== What to work on ==
Pictures do not belong in the copy; quote every entry below exactly.

== Entries shown ==
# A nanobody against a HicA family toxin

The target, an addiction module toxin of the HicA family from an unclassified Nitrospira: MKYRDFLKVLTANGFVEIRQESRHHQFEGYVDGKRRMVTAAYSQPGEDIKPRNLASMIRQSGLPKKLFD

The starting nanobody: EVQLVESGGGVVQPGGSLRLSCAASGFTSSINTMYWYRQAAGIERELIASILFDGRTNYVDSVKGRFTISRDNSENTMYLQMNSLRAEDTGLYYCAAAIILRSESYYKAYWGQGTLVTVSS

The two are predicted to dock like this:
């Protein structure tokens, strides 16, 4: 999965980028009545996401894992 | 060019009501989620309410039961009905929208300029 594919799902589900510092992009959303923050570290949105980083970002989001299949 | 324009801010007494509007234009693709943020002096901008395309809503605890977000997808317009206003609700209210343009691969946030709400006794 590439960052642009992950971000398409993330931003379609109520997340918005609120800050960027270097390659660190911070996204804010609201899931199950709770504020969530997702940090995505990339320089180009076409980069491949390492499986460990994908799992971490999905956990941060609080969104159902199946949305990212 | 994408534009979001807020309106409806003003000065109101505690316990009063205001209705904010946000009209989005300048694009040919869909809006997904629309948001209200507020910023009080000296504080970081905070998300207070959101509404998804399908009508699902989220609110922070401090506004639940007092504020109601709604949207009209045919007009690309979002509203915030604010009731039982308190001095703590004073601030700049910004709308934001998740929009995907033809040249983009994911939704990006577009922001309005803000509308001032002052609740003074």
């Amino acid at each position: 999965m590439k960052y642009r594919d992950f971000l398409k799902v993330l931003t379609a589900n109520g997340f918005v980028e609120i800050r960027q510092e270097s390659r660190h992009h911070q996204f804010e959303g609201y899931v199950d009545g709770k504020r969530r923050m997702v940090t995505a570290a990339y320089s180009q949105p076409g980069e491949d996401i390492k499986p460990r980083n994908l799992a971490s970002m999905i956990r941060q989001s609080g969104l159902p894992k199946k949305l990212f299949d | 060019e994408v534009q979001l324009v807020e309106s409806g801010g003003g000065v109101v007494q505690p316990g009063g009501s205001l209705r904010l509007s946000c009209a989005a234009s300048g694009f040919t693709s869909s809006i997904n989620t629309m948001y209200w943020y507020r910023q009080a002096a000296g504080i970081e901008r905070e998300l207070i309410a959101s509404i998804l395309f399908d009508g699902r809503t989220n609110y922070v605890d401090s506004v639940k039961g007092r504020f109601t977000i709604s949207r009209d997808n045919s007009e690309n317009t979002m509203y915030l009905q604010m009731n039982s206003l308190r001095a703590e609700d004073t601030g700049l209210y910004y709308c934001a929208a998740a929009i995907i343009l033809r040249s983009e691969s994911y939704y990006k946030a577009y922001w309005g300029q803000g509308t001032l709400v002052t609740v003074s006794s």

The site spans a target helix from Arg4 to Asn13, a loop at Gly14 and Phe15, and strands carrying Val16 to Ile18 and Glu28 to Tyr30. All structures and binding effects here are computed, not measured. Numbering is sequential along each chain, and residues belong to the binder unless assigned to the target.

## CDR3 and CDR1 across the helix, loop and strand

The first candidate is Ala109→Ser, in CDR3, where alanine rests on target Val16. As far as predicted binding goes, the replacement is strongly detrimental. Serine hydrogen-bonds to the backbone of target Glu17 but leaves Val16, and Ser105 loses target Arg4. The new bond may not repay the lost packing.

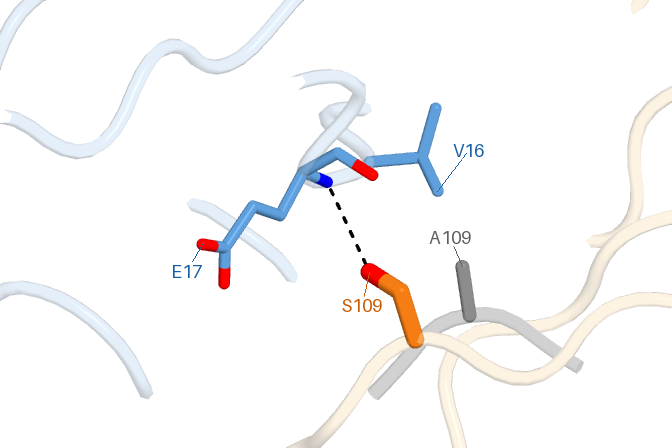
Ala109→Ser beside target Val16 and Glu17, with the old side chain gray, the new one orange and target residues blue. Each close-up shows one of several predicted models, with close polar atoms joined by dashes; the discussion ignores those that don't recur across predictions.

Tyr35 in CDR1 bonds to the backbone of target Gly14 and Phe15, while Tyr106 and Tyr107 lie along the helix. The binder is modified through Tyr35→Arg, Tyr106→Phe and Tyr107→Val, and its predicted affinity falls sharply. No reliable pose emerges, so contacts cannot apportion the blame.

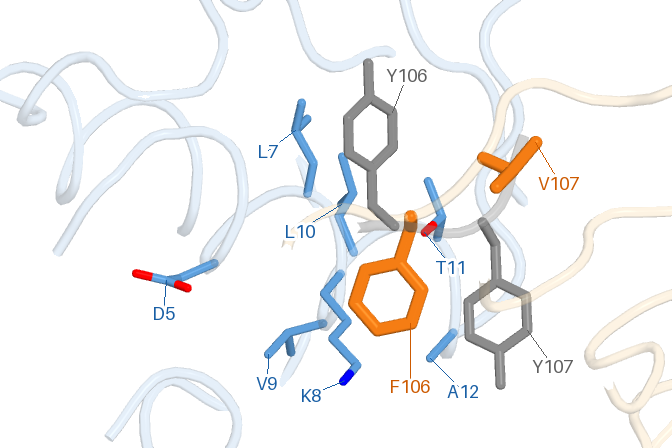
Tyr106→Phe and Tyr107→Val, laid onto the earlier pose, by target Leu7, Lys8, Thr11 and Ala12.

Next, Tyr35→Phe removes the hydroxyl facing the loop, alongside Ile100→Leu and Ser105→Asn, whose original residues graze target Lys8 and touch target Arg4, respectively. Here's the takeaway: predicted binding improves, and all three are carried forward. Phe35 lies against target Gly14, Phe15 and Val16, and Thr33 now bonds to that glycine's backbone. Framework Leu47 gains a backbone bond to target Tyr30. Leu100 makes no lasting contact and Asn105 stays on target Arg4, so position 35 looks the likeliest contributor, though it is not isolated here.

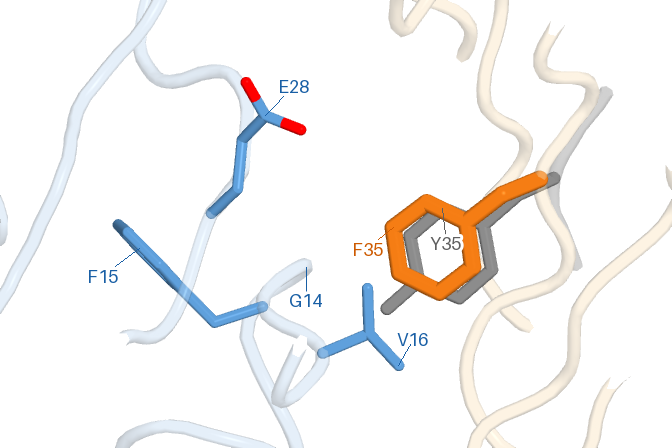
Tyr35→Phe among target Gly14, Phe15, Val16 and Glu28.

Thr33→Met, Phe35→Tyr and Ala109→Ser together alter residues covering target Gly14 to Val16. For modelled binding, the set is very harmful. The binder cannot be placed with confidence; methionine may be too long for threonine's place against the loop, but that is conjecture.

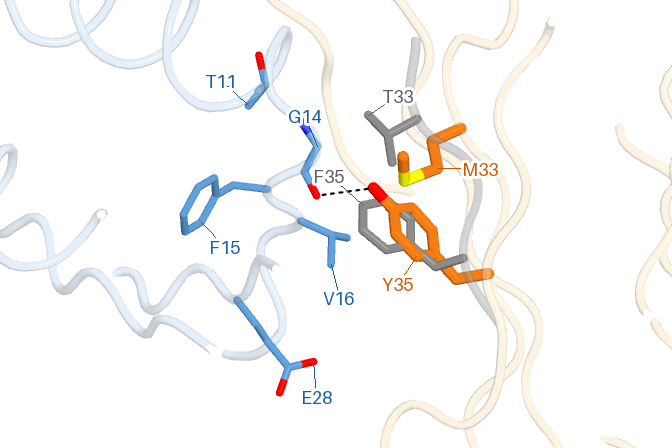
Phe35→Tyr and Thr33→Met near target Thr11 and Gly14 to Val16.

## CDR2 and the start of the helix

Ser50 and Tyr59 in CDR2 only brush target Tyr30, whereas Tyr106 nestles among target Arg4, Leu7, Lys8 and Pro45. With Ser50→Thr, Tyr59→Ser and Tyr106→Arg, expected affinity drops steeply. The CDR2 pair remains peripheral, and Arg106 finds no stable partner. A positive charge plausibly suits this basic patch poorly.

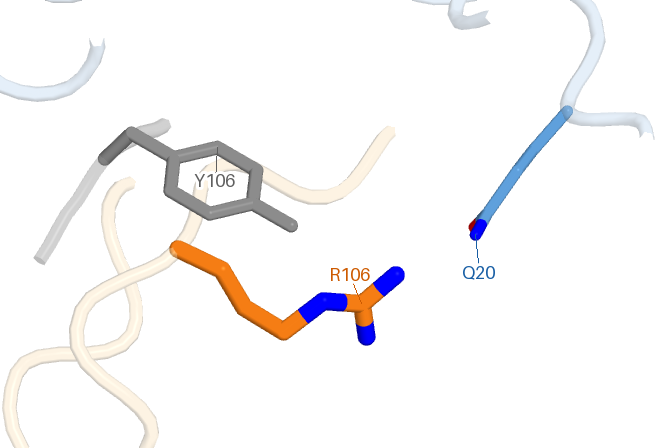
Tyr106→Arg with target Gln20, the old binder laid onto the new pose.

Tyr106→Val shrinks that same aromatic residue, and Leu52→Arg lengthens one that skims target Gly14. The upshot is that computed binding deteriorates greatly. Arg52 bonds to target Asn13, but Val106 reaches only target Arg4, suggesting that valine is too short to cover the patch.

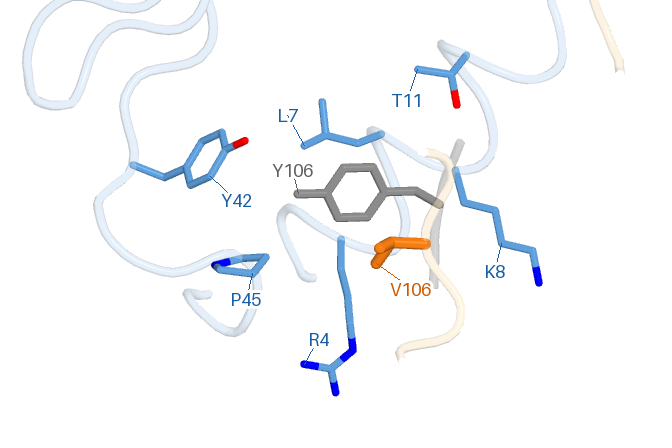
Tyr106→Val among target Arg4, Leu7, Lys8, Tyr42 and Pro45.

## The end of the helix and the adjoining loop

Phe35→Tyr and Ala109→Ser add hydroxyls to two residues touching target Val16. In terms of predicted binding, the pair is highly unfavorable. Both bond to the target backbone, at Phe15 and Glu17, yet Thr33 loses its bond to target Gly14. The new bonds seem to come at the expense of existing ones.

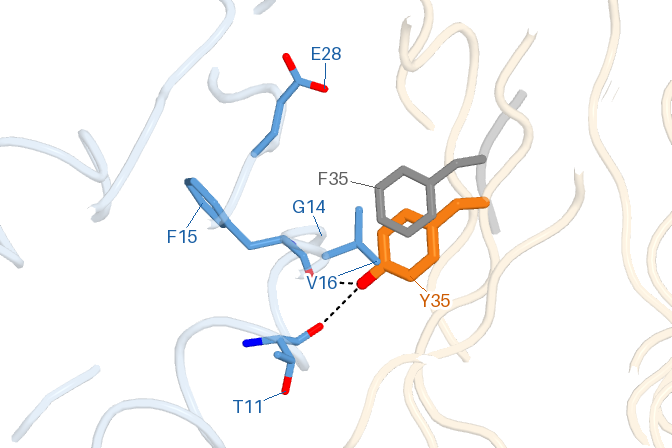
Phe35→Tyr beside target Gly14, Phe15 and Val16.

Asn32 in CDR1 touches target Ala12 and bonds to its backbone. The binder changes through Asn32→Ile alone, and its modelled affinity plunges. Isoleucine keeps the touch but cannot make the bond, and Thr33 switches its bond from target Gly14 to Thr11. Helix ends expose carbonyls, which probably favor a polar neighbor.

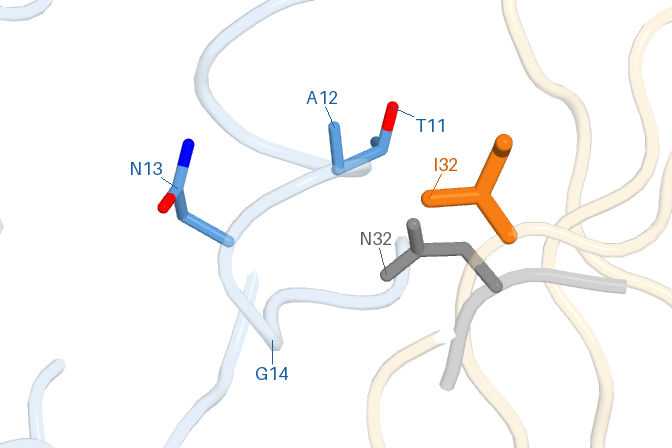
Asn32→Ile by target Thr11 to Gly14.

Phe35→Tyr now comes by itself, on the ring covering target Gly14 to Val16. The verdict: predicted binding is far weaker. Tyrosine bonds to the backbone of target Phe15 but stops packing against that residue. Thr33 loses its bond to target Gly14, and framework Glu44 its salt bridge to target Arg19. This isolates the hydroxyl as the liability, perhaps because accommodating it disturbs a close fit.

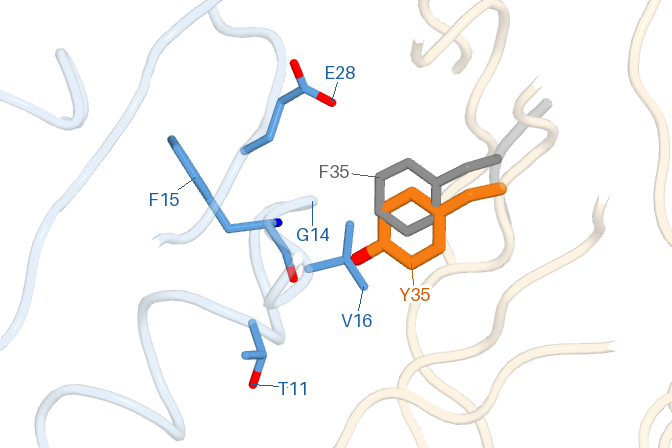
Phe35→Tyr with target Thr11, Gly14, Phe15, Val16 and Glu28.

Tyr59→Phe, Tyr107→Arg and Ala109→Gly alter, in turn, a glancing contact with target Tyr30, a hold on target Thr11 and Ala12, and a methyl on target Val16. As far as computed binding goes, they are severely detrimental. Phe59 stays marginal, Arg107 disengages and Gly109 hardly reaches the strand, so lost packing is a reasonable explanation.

== Output for this exercise ==
# A nanobody against a HicA family toxin

The target, an addiction module toxin of the HicA family from an unclassified Nitrospira: MKYRDFLKVLTANGFVEIRQESRHHQFEGYVDGKRRMVTAAYSQPGEDIKPRNLASMIRQSGLPKKLFD

The starting nanobody: EVQLVESGGGVVQPGGSLRLSCAASGFTSSINTMYWYRQAAGIERELIASILFDGRTNYVDSVKGRFTISRDNSENTMYLQMNSLRAEDTGLYYCAAAIILRSESYYKAYWGQGTLVTVSS

The two are predicted to dock like this:
């Protein structure tokens, strides 16, 4: 999965980028009545996401894992 | 060019009501989620309410039961009905929208300029 594919799902589900510092992009959303923050570290949105980083970002989001299949 | 324009801010007494509007234009693709943020002096901008395309809503605890977000997808317009206003609700209210343009691969946030709400006794 590439960052642009992950971000398409993330931003379609109520997340918005609120800050960027270097390659660190911070996204804010609201899931199950709770504020969530997702940090995505990339320089180009076409980069491949390492499986460990994908799992971490999905956990941060609080969104159902199946949305990212 | 994408534009979001807020309106409806003003000065109101505690316990009063205001209705904010946000009209989005300048694009040919869909809006997904629309948001209200507020910023009080000296504080970081905070998300207070959101509404998804399908009508699902989220609110922070401090506004639940007092504020109601709604949207009209045919007009690309979002509203915030604010009731039982308190001095703590004073601030700049910004709308934001998740929009995907033809040249983009994911939704990006577009922001309005803000509308001032002052609740003074």
């Amino acid at each position: 999965m590439k960052y642009r594919d992950f971000l398409k799902v993330l931003t379609a589900n109520g997340f918005v980028e609120i800050r960027q510092e270097s390659r660190h992009h911070q996204f804010e959303g609201y899931v199950d009545g709770k504020r969530r923050m997702v940090t995505a570290a990339y320089s180009q949105p076409g980069e491949d996401i390492k499986p460990r980083n994908l799992a971490s970002m999905i956990r941060q989001s609080g969104l159902p894992k199946k949305l990212f299949d | 060019e994408v534009q979001l324009v807020e309106s409806g801010g003003g000065v109101v007494q505690p316990g009063g009501s205001l209705r904010l509007s946000c009209a989005a234009s300048g694009f040919t693709s869909s809006i997904n989620t629309m948001y209200w943020y507020r910023q009080a002096a000296g504080i970081e901008r905070e998300l207070i309410a959101s509404i998804l395309f399908d009508g699902r809503t989220n609110y922070v605890d401090s506004v639940k039961g007092r504020f109601t977000i709604s949207r009209d997808n045919s007009e690309n317009t979002m509203y915030l009905q604010m009731n039982s206003l308190r001095a703590e609700d004073t601030g700049l209210y910004y709308c934001a929208a998740a929009i995907i343009l033809r040249s983009e691969s994911y939704y990006k946030a577009y922001w309005g300029q803000g509308t001032l709400v002052t609740v003074s006794s």

The site spans a target helix from Arg4 to Asn13, a loop at Gly14 and Phe15, and strands carrying Val16 to Ile18 and Glu28 to Tyr30. All structures and binding effects here are computed, not measured. Numbering is sequential along each chain, and residues belong to the binder unless assigned to the target.

## CDR3 and CDR1 across the helix, loop and strand

The first candidate is Ala109→Ser, in CDR3, where alanine rests on target Val16. As far as predicted binding goes, the replacement is strongly detrimental. Serine hydrogen-bonds to the backbone of target Glu17 but leaves Val16, and Ser105 loses target Arg4. The new bond may not repay the lost packing.

Ala109→Ser beside target Val16 and Glu17, with the old side chain gray, the new one orange and target residues blue. Each close-up shows one of several predicted models, with close polar atoms joined by dashes; the discussion ignores those that don't recur across predictions.

Tyr35 in CDR1 bonds to the backbone of target Gly14 and Phe15, while Tyr106 and Tyr107 lie along the helix. The binder is modified through Tyr35→Arg, Tyr106→Phe and Tyr107→Val, and its predicted affinity falls sharply. No reliable pose emerges, so contacts cannot apportion the blame.

Tyr106→Phe and Tyr107→Val, laid onto the earlier pose, by target Leu7, Lys8, Thr11 and Ala12.

Next, Tyr35→Phe removes the hydroxyl facing the loop, alongside Ile100→Leu and Ser105→Asn, whose original residues graze target Lys8 and touch target Arg4, respectively. Here's the takeaway: predicted binding improves, and all three are carried forward. Phe35 lies against target Gly14, Phe15 and Val16, and Thr33 now bonds to that glycine's backbone. Framework Leu47 gains a backbone bond to target Tyr30. Leu100 makes no lasting contact and Asn105 stays on target Arg4, so position 35 looks the likeliest contributor, though it is not isolated here.

Tyr35→Phe among target Gly14, Phe15, Val16 and Glu28.

Thr33→Met, Phe35→Tyr and Ala109→Ser together alter residues covering target Gly14 to Val16. For modelled binding, the set is very harmful. The binder cannot be placed with confidence; methionine may be too long for threonine's place against the loop, but that is conjecture.

Phe35→Tyr and Thr33→Met near target Thr11 and Gly14 to Val16.

## CDR2 and the start of the helix

Ser50 and Tyr59 in CDR2 only brush target Tyr30, whereas Tyr106 nestles among target Arg4, Leu7, Lys8 and Pro45. With Ser50→Thr, Tyr59→Ser and Tyr106→Arg, expected affinity drops steeply. The CDR2 pair remains peripheral, and Arg106 finds no stable partner. A positive charge plausibly suits this basic patch poorly.

Tyr106→Arg with target Gln20, the old binder laid onto the new pose.

Tyr106→Val shrinks that same aromatic residue, and Leu52→Arg lengthens one that skims target Gly14. The upshot is that computed binding deteriorates greatly. Arg52 bonds to target Asn13, but Val106 reaches only target Arg4, suggesting that valine is too short to cover the patch.

Tyr106→Val among target Arg4, Leu7, Lys8, Tyr42 and Pro45.

## The end of the helix and the adjoining loop

Phe35→Tyr and Ala109→Ser add hydroxyls to two residues touching target Val16. In terms of predicted binding, the pair is highly unfavorable. Both bond to the target backbone, at Phe15 and Glu17, yet Thr33 loses its bond to target Gly14. The new bonds seem to come at the expense of existing ones.

Phe35→Tyr beside target Gly14, Phe15 and Val16.

Asn32 in CDR1 touches target Ala12 and bonds to its backbone. The binder changes through Asn32→Ile alone, and its modelled affinity plunges. Isoleucine keeps the touch but cannot make the bond, and Thr33 switches its bond from target Gly14 to Thr11. Helix ends expose carbonyls, which probably favor a polar neighbor.

Asn32→Ile by target Thr11 to Gly14.

Phe35→Tyr now comes by itself, on the ring covering target Gly14 to Val16. The verdict: predicted binding is far weaker. Tyrosine bonds to the backbone of target Phe15 but stops packing against that residue. Thr33 loses its bond to target Gly14, and framework Glu44 its salt bridge to target Arg19. This isolates the hydroxyl as the liability, perhaps because accommodating it disturbs a close fit.

Phe35→Tyr with target Thr11, Gly14, Phe15, Val16 and Glu28.

Tyr59→Phe, Tyr107→Arg and Ala109→Gly alter, in turn, a glancing contact with target Tyr30, a hold on target Thr11 and Ala12, and a methyl on target Val16. As far as computed binding goes, they are severely detrimental. Phe59 stays marginal, Arg107 disengages and Gly109 hardly reaches the strand, so lost packing is a reasonable explanation.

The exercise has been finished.